1. An air conditioner, characterized by comprising:

the compressor is used for compressing the low-pressure refrigerant to form a high-pressure refrigerant;

the indoor heat exchanger is used for exchanging heat between indoor airflow and a refrigerant transmitted in the indoor heat exchanger;

the outdoor heat exchanger is used for exchanging heat between outdoor airflow and a refrigerant transmitted in the outdoor heat exchanger;

the expansion valve is connected between the indoor heat exchanger and the outdoor heat exchanger, and the pressure of a refrigerant flowing through the indoor heat exchanger and the outdoor heat exchanger is adjusted according to the opening degree of the expansion valve;

an outdoor control part configured to control an opening degree of the expansion valve and an operating frequency of the compressor;

a refrigerant loop, which is composed of the compressor, the outdoor heat exchanger, the expansion valve and the indoor heat exchanger which are connected in sequence, wherein the refrigerant circularly flows in the refrigerant loop;

the indoor heat exchanger is configured to work by the outdoor control part so as to enable the surface of the indoor heat exchanger to form an ice layer, and after the ice layer is formed on the surface of the indoor heat exchanger, the compressor is configured to stop working by the outdoor control part according to preset shutdown time so as to enable the ice layer formed on the surface of the indoor heat exchanger to melt;

the expansion valve is controlled by the outdoor control unit such that an opening degree of the expansion valve when the compressor is configured to stop operating and an opening degree of the expansion valve when the indoor heat exchanger is configured to operate the evaporator are maintained constant.

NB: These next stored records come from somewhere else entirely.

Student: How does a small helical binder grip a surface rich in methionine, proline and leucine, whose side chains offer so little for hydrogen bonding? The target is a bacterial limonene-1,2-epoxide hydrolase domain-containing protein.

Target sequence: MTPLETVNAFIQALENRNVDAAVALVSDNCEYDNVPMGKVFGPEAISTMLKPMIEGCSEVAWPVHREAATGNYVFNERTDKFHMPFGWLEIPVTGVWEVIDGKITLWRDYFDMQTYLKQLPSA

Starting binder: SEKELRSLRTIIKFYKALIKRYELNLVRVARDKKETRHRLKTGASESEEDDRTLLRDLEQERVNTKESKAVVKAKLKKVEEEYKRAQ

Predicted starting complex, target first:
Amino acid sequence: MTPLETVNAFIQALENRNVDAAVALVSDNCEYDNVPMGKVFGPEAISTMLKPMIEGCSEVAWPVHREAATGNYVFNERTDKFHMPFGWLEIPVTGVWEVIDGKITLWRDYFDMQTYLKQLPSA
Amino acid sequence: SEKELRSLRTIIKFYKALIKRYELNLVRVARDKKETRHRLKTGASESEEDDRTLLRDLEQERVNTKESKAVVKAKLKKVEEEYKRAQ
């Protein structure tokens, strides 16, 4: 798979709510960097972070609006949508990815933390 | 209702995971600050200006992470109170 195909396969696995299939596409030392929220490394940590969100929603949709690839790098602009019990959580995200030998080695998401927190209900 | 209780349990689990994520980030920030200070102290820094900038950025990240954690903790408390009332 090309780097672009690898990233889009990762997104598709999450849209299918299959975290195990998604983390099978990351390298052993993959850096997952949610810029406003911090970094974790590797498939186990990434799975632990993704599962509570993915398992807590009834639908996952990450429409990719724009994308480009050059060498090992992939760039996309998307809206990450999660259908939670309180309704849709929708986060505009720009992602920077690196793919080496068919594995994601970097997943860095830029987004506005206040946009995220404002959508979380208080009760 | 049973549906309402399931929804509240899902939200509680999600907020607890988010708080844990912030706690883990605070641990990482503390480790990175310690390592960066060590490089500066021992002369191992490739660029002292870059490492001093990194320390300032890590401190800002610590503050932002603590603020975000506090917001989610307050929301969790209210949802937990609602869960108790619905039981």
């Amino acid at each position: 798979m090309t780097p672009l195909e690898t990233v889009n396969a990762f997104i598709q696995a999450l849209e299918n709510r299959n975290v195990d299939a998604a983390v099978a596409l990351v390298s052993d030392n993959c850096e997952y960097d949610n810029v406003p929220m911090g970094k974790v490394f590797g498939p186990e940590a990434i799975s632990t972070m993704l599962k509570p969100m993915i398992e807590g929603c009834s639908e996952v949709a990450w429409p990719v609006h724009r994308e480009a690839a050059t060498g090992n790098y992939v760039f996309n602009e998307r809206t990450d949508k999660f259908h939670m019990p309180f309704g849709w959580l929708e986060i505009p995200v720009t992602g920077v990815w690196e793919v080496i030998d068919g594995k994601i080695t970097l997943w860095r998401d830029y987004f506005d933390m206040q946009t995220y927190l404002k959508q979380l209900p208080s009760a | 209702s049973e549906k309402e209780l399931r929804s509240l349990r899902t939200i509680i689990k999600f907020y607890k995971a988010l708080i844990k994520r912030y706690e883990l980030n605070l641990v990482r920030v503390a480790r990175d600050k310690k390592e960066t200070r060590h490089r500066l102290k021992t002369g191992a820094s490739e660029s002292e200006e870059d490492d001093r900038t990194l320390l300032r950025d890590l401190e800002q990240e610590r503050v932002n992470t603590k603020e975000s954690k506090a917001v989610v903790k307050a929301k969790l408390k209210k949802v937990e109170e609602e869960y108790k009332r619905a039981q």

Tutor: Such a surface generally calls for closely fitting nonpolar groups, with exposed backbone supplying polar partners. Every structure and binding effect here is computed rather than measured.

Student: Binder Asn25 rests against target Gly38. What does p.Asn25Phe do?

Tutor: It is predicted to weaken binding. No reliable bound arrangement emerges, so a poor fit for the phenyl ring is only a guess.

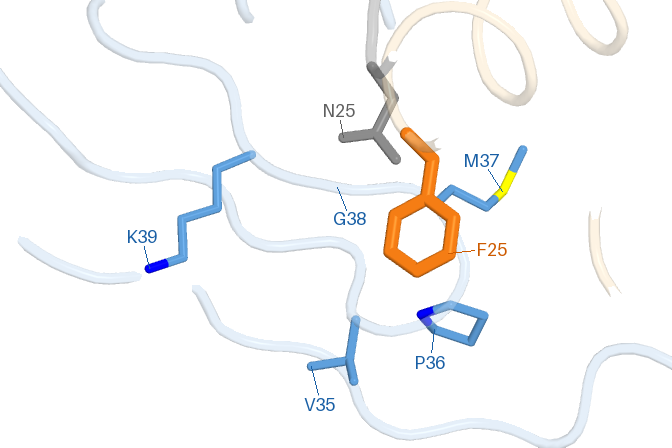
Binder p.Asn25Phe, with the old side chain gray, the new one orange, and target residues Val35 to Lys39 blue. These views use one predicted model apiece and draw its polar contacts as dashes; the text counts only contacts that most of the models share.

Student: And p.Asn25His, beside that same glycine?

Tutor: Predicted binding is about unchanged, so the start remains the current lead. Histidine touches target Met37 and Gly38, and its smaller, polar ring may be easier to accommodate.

2. The air conditioner according to claim 1, further comprising:

and the four-way valve is connected in the refrigerant loop and switches the flow direction of the refrigerant in the refrigerant loop under the control of the outdoor control part so that the indoor heat exchanger works as an evaporator or a condenser.

3. The air conditioner according to claim 1, wherein the compressor is configured to be started up by the outdoor control part after the preset off time, and the indoor heat exchanger is configured to be operated by the outdoor control part as a condenser to dry a surface of the indoor heat exchanger.